Dnia 3 sierpnia 1947 r. w Jedlni-Letnisku Okręgowa Komisja Badania Zbrodni Niemieckich w Radomiu, z siedzibą w Radomiu, w osobie członka Komisji Adwokata Zygmunta Glogiera, przesłuchała niżej wymienionego w charakterze świadka bez przysięgi. Po uprzedzeniu świadka o odpowiedzialności karnej za fałszywe zeznania świadek zeznał, co następuje:
Imię i nazwisko | Jan Kurkowski |
Data urodzenia | 8 wrzesień 1893 r. |
Imiona rodziców | Jan i Agnieszka z Warcholów |
Miejsce zamieszkania | Jedlnia-Letnisko |
Zajęcie | kolejarz |
Karalność | niekarany |
Stosunek do stron | obcy |
Jestem stałym mieszkańcem letniska Jedlnia. Otóż, roku dokładnie nie pamiętam, w każdym razie było to w roku 1941 lub 1942, na terenie Jedlni-Letniska gestapo z Radomia przeprowadziło duże aresztowania. Aresztowani wtedy zostali z moich znajomych: Dzierko, małżonkowie Piekarscy, Piotr Wojciechowski i wielu, wielu innych, których nazwisk sobie nie przypominam. Jak mówiono, aresztowania przeprowadzone były w związku z wykryciem nielegalnej organizacji na terenie letniska. Spośród aresztowanych nikt nie powrócił i co się z aresztowanymi stało – nie wiadomo. Aresztowano ogółem około 50 osób.

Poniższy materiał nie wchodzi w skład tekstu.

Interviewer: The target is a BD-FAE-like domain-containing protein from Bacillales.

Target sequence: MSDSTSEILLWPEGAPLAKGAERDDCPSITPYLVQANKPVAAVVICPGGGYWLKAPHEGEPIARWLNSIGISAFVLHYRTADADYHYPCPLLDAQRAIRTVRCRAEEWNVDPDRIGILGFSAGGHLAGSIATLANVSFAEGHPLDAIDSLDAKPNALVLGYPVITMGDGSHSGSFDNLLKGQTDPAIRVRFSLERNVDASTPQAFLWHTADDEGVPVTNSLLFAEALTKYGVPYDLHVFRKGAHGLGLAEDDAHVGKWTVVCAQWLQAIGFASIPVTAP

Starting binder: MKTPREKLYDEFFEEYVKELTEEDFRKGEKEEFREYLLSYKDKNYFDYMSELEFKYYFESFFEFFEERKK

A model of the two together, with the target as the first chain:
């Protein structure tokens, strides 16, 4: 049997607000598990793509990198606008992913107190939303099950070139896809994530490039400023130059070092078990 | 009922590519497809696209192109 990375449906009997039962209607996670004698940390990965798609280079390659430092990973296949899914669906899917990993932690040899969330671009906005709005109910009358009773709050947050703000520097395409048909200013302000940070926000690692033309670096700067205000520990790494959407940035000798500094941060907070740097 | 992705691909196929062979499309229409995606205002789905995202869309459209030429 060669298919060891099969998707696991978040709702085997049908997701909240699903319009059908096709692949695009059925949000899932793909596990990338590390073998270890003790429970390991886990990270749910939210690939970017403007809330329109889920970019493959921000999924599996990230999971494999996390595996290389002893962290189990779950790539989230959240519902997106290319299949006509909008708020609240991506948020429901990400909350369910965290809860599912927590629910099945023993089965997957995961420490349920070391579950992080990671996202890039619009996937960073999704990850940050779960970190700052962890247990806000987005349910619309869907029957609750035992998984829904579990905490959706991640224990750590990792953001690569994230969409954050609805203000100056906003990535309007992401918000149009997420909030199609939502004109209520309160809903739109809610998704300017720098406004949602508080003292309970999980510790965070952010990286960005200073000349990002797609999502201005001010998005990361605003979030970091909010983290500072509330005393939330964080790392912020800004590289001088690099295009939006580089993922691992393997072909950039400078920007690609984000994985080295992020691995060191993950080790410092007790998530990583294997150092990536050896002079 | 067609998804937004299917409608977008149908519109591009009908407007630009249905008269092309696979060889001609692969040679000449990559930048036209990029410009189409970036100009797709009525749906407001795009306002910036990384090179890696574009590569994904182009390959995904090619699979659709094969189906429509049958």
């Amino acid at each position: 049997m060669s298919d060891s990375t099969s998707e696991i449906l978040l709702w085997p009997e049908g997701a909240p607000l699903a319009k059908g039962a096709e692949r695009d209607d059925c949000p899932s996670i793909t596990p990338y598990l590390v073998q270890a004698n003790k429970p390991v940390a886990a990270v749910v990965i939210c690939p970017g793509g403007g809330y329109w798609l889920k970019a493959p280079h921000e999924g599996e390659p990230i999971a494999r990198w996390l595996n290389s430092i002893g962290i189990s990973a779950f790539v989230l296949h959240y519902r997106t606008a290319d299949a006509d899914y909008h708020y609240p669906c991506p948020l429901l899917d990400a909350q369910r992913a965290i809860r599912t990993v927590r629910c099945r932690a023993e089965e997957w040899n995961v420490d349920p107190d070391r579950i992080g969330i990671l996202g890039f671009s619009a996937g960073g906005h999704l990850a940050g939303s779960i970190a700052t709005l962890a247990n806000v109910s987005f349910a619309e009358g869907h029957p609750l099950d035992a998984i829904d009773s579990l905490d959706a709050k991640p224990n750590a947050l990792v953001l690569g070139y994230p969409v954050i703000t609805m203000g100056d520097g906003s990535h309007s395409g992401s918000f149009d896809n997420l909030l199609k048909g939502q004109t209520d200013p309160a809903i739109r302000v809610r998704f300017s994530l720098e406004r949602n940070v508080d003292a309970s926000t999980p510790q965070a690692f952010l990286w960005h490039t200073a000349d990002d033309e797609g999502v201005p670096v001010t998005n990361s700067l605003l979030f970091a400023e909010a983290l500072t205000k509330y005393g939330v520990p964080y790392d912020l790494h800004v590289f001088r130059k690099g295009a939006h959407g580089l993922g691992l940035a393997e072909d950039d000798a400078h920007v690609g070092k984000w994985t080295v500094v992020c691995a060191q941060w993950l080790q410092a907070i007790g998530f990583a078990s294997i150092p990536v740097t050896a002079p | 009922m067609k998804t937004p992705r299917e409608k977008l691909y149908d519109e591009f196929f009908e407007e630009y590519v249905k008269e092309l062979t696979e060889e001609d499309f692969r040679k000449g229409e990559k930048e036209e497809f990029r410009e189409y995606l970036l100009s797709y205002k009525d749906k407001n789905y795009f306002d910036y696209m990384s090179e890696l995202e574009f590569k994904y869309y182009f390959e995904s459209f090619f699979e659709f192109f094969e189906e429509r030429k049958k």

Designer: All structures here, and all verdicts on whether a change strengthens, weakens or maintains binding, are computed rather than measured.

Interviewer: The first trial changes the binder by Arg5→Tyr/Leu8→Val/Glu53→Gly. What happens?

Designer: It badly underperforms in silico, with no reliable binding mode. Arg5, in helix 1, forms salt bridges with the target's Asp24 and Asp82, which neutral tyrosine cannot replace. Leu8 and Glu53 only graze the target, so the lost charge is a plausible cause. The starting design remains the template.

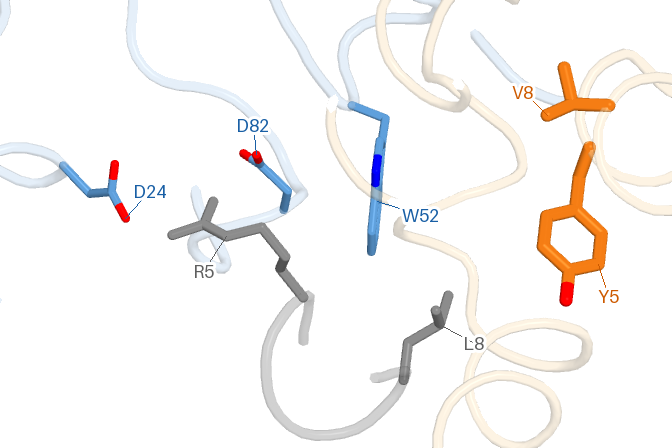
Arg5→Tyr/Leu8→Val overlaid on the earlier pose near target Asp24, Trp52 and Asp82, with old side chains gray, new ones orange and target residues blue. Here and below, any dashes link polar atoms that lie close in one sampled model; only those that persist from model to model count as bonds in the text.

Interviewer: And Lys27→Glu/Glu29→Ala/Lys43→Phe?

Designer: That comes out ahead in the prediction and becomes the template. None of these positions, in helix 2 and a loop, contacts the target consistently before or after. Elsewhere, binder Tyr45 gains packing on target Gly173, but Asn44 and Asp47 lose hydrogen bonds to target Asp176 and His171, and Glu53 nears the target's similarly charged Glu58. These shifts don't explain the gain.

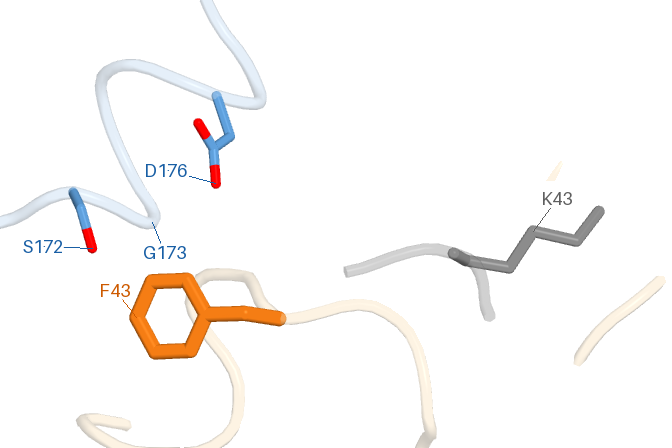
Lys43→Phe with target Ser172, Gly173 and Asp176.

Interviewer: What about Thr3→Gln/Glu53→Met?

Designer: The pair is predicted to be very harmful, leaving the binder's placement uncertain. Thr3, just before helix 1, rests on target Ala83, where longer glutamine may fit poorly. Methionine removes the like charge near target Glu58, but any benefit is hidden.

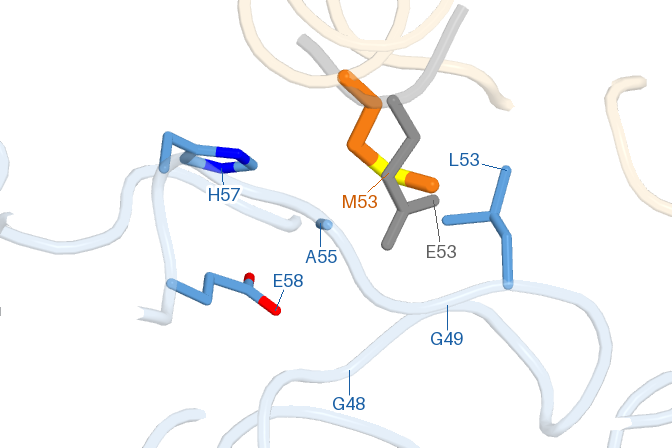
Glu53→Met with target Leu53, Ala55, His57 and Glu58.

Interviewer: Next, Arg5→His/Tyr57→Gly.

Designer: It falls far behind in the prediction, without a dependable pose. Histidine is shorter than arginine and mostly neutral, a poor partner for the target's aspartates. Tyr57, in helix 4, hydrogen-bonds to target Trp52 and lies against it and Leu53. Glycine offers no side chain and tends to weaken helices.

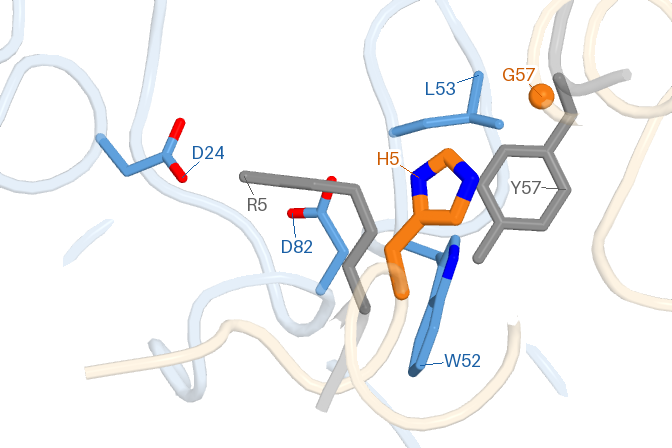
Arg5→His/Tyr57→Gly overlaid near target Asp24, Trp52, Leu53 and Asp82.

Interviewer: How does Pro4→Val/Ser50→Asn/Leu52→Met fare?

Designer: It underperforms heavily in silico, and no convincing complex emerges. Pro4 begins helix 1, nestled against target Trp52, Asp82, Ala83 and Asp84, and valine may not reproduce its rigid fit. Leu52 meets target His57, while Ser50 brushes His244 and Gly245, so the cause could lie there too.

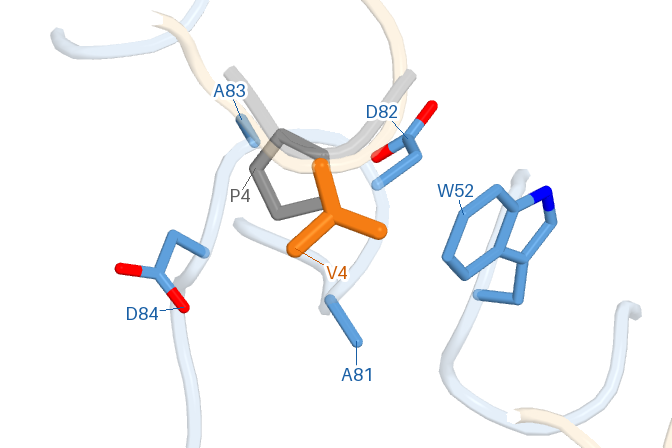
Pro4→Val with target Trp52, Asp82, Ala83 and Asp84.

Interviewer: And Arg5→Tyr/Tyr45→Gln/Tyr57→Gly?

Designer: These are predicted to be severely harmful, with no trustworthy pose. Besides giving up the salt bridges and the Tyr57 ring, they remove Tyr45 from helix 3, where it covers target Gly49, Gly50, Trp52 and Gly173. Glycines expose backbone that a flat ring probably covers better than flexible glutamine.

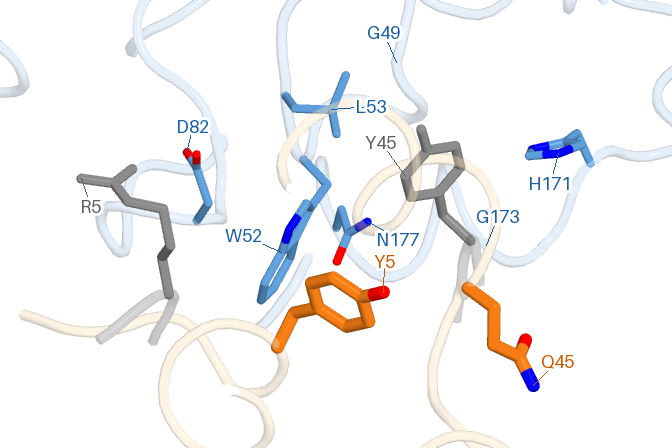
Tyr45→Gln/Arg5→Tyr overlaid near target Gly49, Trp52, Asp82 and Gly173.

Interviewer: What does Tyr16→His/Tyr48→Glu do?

Aresztowania przeprowadzone zostały w następujący sposób. Pewnej nocy zajechały samochody napełnione gestapowcami od strony Radomia. Po wyładowaniu się gestapowcy obstawili całe letnisko i następnie chodząc po mieszkaniach, z listy wybierali osoby wskazywane im przez synów Keyna z Radomia. Jednemu z Keynów było na imię Erwin, imienia drugiego Keyna nie przypominam sobie. Że to byli Keynowie, to nie ulega żadnej wątpliwości, gdyż znano ich tutaj i posiadali w Jedlni swoją willę, do której zawsze na lato przyjeżdżali. Keynowie w czasie przeprowadzania aresztowań byli ubrani w mundury gestapo. Później na terenie Jedlni były jeszcze aresztowania, ale już tylko osób pojedynczych.